A classically trained guitarist, the only wire strings Argentina-born/Berlin-based Lucio Capece currently works with are those connected from a saxophone, bass clarinet or his beloved s(h)ruti box (an Indian organ) to a feedback unit or "corrupted" mixer: his focus is prepared saxophone, and he is known to extend the bell of the instrument with paper tubes and plastic bottles then plug it up with ping pong balls, water, et cetera. Mancunian sound artist Lee Patterson explores the sonic possibilities and "bizarre beauty" of objects such as cigarette lighters, matches, pinecones, burning hazelnuts and the results of plant-released bubbles on underwater soundscapes (see also his solo Seven Vignettes for further examples); these he magnifies, irradiates and amplifies with custom contact microphones and a Springrod, "a self built instrument constructed from found steel tines (mechanical street sweeper bristles) placed upon a wooden sound box and played with an e-bow."
Though they've wracked up considerable collaborations with everyone from Taku Sugimoto to Phill Niblock to Rhodri Davies to Kevin Drumm (Capece even provided textures for Sasu Ripatti aka Vladislav Delay's Luomo project), Capece and Patterson's meeting for Empty Matter is an equal forum in which the listener is allowed the nuanced delicacy of each musician.
Powering on with a slightly squalling, juicy, sustained motor (is it Patterson's microphone feedback, Capece's reed or a combination?), the two embark on a cautious trek through hushed tones, swelling harmonics, clinking gadgets and purring engines. On "Suspender", they retreat to a minimal hum of near-1 kHz oscillations, Capece injecting a countermelody by intoning above, below and close to the frequency; using echoes, static and a barely-pitched breath-through tubes-into-water approach, the two then shift to "Fervesce", a recreated field recording of babbling brooks and midnight meadow ambience. For "Ventilar", Patterson plucks and vibrates the Springrod, the relatively miniscule chameleon-esque instrument rumbling like rattling radiators, tubular bells and distant carillon. Moving to sruti box on "Sostener", Capece follows his quest for "hidden reactions of permanent sounding pitched instruments" with anesthetic circular bellows that gradually erode — harmonically — upon each union of higher microtonal lodgers.

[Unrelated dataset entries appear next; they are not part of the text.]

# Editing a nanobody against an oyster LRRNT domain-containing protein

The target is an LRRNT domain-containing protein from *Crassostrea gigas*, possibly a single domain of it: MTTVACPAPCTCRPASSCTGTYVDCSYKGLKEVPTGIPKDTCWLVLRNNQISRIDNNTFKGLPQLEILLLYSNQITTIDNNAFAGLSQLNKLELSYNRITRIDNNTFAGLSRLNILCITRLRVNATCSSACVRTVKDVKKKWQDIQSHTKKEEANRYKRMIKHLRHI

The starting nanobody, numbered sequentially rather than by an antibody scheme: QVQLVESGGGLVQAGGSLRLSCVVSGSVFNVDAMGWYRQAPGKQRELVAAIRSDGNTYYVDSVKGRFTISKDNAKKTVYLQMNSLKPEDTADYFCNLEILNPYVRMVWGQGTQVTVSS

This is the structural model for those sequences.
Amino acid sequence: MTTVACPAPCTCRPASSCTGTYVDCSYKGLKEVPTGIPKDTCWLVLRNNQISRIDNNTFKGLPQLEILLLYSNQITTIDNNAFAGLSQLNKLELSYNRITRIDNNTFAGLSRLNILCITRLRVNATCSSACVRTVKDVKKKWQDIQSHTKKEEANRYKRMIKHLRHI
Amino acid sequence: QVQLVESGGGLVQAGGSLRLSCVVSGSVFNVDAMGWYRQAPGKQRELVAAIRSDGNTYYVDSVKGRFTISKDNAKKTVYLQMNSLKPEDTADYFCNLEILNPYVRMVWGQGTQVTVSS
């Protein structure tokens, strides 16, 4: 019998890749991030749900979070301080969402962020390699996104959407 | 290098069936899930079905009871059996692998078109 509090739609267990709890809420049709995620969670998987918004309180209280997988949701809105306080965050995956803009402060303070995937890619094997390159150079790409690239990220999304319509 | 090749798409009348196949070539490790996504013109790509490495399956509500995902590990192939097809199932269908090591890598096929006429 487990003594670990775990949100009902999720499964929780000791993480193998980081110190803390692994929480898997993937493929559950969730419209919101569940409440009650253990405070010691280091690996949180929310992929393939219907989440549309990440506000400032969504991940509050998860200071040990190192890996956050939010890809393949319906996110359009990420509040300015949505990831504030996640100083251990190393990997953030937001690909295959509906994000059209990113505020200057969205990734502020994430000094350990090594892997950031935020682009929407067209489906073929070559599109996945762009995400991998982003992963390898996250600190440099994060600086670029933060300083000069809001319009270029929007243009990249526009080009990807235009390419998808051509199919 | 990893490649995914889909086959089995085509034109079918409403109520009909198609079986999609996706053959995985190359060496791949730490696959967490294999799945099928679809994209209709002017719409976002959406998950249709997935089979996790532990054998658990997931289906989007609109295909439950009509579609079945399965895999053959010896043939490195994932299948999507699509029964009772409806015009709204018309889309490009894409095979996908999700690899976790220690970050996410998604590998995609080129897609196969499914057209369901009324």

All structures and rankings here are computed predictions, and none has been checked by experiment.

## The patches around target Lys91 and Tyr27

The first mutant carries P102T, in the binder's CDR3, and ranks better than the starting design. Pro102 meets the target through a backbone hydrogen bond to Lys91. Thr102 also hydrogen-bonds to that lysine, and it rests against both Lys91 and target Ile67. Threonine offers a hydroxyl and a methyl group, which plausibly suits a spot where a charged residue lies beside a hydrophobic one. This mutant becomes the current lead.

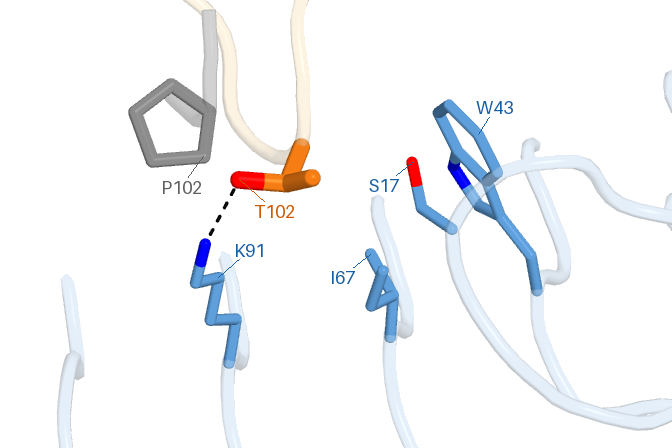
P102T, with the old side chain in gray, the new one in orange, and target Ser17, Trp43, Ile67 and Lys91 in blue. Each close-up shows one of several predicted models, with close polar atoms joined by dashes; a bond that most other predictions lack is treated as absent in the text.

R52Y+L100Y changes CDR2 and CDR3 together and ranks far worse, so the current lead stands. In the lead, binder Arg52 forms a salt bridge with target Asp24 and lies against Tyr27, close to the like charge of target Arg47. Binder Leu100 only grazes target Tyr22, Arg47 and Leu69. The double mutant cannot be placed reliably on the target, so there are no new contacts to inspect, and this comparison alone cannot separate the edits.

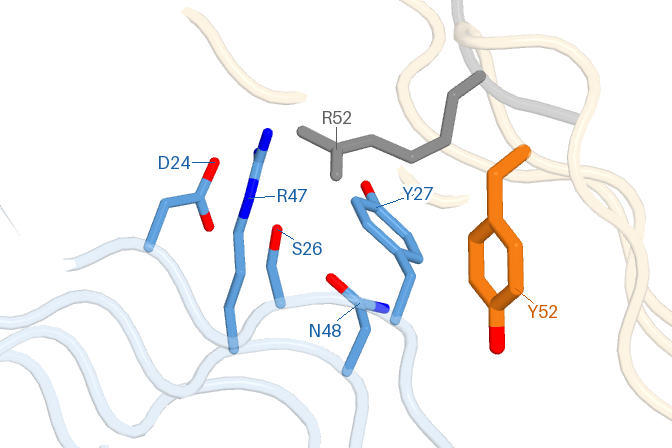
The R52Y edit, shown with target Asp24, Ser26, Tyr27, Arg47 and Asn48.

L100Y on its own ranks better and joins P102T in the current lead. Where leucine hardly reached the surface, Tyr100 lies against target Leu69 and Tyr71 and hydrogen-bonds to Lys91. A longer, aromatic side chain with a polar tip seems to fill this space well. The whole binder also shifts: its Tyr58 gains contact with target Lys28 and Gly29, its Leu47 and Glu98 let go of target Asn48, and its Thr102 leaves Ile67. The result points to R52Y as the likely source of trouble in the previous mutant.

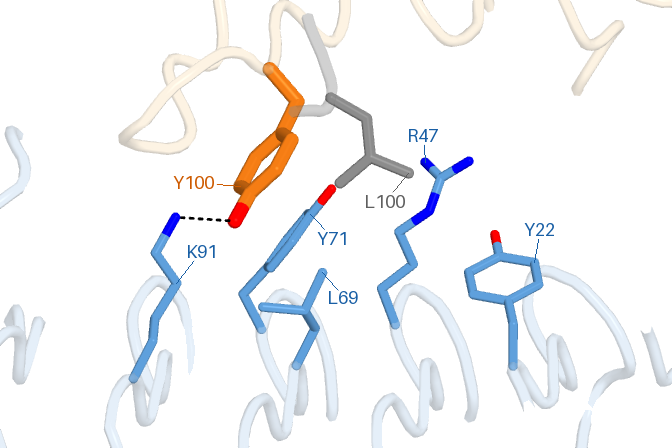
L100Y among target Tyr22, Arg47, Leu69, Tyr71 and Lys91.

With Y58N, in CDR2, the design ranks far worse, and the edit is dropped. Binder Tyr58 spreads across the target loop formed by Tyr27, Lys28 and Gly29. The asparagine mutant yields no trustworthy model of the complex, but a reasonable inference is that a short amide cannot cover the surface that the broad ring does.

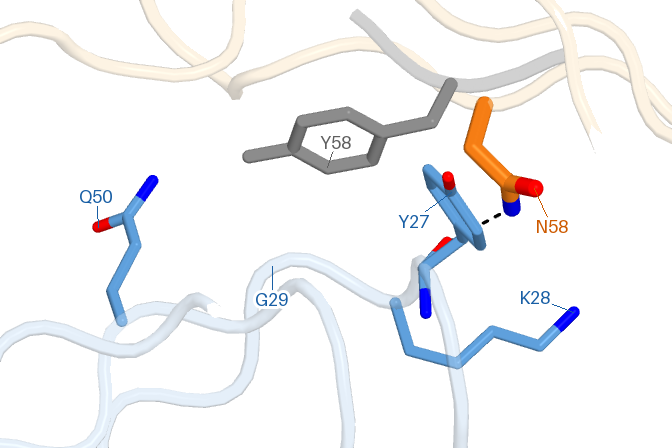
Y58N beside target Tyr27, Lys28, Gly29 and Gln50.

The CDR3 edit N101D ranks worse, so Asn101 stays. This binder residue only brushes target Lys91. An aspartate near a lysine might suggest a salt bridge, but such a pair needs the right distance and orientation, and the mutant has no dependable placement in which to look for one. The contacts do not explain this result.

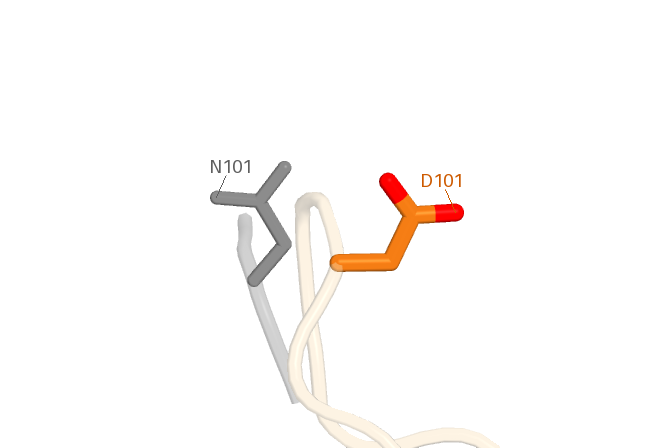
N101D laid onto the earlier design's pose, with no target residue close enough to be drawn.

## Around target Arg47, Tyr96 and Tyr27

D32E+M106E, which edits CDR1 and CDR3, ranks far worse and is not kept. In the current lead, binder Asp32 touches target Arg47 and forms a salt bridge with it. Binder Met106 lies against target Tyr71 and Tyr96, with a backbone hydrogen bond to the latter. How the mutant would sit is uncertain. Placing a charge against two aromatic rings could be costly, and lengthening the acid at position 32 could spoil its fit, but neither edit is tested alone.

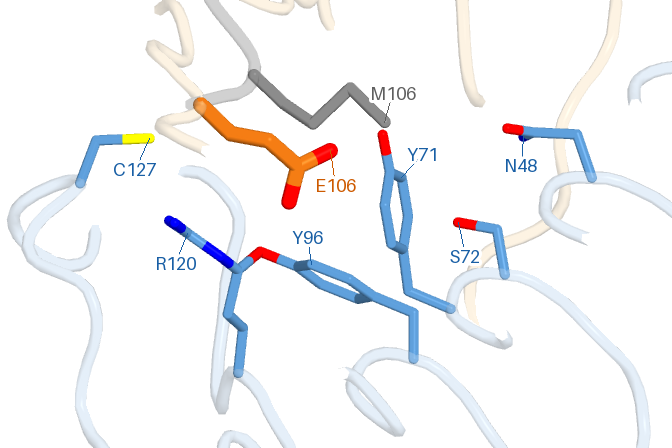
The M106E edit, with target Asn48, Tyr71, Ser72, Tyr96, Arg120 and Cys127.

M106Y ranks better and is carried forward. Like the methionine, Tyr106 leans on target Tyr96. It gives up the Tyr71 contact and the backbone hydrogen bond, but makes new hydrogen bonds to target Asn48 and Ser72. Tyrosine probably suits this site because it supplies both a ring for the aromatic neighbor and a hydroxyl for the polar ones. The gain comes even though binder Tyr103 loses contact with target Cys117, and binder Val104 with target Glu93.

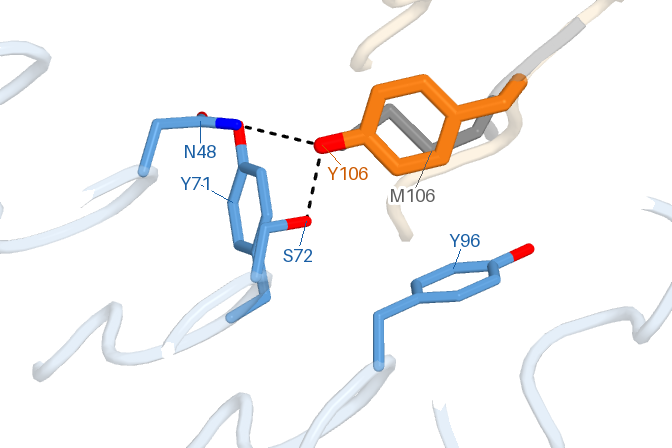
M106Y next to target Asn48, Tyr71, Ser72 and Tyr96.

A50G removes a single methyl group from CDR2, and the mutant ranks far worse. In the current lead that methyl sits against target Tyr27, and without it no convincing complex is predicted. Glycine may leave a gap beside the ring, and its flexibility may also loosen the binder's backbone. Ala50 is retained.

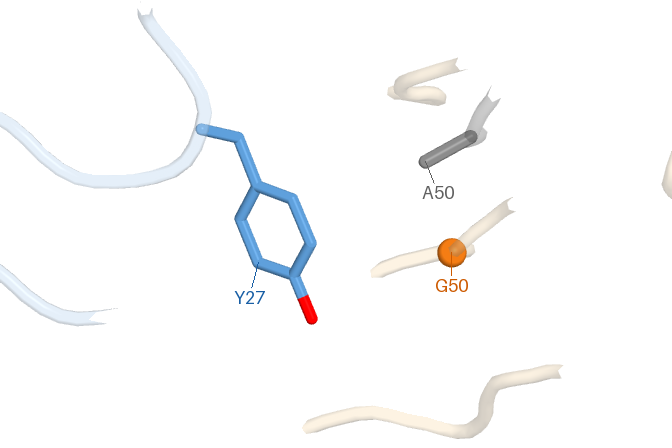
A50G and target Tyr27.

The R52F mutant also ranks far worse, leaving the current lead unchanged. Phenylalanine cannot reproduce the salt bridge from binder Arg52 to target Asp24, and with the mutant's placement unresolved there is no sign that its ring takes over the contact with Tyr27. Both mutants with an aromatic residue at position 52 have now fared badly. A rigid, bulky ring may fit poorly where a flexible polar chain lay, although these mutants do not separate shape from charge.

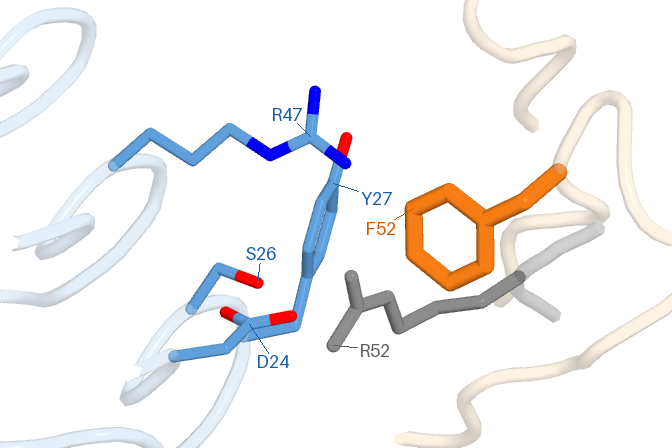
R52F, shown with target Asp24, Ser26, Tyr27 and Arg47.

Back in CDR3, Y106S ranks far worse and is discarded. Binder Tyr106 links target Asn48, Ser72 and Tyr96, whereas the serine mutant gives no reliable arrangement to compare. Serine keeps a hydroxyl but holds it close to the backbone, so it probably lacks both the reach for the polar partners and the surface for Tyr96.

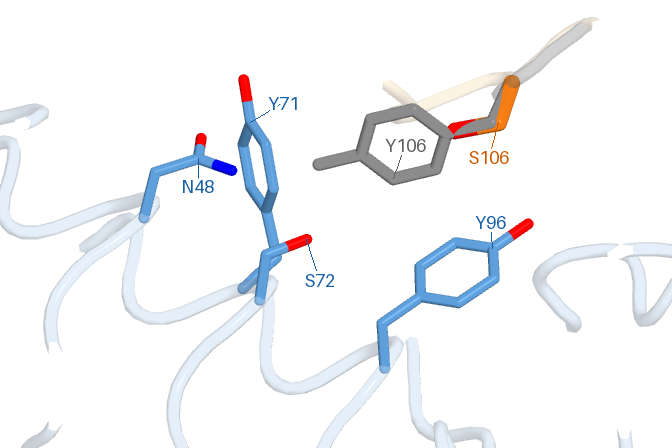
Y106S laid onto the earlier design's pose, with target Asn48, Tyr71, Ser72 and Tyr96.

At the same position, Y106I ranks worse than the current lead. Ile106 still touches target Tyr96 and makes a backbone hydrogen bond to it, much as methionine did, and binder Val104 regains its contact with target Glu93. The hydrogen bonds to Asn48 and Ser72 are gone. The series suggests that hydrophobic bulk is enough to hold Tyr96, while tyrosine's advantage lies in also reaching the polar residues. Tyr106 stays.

Together, Capece and Patterson resemble a hybrid Japanese shakuhachi and biwa duo whose success relies on a faithful reproduction of wind and cricket sounds — in other words, eschewing idiosyncrasy to craft an illusion. Of course Empty Matter is more involved, but the experience (attack, patience, sound palette, mood) is sharply related and equally reverent, sacred.